Task item:
Please copy every line with the string "along" from the entries below.

[Items from a data source]
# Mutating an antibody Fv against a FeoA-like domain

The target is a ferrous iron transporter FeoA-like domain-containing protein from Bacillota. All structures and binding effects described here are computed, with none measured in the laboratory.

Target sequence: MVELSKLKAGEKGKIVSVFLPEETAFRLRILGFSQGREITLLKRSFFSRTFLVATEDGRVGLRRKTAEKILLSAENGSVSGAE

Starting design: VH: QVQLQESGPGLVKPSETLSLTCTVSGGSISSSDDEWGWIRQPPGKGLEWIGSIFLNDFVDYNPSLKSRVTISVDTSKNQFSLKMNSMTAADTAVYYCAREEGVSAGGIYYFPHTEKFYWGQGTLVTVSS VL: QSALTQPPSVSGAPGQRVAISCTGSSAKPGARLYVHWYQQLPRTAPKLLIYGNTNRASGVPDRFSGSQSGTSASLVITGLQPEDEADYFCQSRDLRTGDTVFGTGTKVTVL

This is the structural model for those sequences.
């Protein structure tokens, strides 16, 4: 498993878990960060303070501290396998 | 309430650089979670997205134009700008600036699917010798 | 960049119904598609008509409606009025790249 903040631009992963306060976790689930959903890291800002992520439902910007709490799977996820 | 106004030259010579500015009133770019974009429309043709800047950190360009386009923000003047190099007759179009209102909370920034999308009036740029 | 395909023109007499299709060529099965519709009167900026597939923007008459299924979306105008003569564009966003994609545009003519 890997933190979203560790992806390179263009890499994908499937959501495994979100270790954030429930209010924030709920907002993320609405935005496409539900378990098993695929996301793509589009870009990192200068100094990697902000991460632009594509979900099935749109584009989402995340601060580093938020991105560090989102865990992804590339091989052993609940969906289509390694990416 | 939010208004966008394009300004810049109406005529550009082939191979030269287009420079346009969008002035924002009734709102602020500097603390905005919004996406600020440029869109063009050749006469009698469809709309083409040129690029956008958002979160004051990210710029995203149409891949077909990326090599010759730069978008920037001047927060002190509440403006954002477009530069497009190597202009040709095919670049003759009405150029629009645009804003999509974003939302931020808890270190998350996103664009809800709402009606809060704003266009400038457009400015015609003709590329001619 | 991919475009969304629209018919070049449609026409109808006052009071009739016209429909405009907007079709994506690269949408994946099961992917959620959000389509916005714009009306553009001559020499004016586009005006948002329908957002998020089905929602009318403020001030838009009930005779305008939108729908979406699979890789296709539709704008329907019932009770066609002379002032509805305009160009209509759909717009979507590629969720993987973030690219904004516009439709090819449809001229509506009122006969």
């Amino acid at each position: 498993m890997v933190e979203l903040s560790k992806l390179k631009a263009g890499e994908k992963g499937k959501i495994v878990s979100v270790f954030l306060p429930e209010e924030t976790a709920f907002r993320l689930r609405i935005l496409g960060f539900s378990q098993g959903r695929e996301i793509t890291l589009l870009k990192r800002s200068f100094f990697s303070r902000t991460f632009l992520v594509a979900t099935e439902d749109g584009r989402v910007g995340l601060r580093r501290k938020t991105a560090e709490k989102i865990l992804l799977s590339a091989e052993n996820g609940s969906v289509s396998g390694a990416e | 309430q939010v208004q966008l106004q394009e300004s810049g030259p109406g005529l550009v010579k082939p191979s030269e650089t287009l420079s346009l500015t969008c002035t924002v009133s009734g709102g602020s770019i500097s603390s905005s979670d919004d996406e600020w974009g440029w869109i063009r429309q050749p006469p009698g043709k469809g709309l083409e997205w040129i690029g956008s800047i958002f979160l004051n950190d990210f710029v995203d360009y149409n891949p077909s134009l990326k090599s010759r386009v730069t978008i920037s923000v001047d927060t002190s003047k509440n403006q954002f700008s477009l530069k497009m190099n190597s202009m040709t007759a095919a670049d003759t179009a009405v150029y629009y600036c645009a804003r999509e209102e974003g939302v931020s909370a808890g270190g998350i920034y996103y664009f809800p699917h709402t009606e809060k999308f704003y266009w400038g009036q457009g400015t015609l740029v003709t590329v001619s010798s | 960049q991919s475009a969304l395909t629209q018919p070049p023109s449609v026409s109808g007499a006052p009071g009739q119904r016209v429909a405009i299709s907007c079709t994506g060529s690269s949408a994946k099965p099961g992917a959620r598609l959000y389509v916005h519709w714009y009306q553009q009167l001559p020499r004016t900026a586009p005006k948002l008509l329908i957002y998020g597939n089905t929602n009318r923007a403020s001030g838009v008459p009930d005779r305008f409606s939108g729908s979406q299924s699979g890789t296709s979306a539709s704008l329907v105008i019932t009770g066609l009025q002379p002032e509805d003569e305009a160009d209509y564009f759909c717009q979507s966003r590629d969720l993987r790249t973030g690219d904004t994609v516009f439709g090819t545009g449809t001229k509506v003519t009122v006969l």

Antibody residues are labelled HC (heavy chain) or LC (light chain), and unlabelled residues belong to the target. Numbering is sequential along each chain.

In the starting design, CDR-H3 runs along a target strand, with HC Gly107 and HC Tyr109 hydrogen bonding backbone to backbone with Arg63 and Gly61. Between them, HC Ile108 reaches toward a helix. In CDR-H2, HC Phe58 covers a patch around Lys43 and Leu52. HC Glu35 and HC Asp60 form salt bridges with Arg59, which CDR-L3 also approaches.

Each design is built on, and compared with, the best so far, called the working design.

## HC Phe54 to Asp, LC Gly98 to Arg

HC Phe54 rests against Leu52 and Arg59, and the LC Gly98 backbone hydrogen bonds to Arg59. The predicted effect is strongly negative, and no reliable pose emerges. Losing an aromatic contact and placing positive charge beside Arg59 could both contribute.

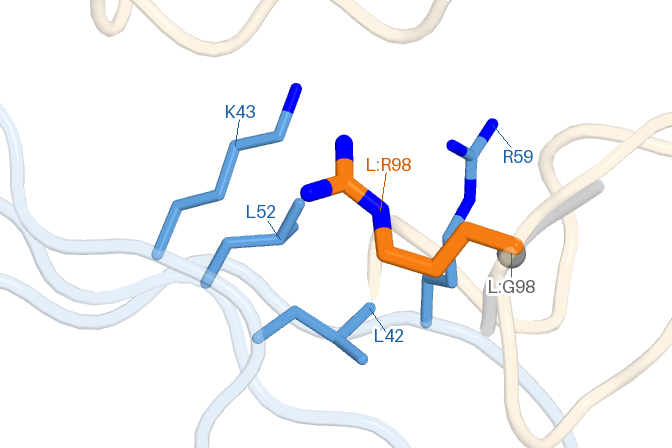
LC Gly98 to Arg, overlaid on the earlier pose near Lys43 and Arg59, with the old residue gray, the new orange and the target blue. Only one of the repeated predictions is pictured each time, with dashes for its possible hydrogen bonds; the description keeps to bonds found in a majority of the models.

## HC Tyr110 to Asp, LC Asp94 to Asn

Result for this exercise:
Antibody residues are labelled HC (heavy chain) or LC (light chain), and unlabelled residues belong to the target. Numbering is sequential along each chain.
In the starting design, CDR-H3 runs along a target strand, with HC Gly107 and HC Tyr109 hydrogen bonding backbone to backbone with Arg63 and Gly61. Between them, HC Ile108 reaches toward a helix. In CDR-H2, HC Phe58 covers a patch around Lys43 and Leu52. HC Glu35 and HC Asp60 form salt bridges with Arg59, which CDR-L3 also approaches.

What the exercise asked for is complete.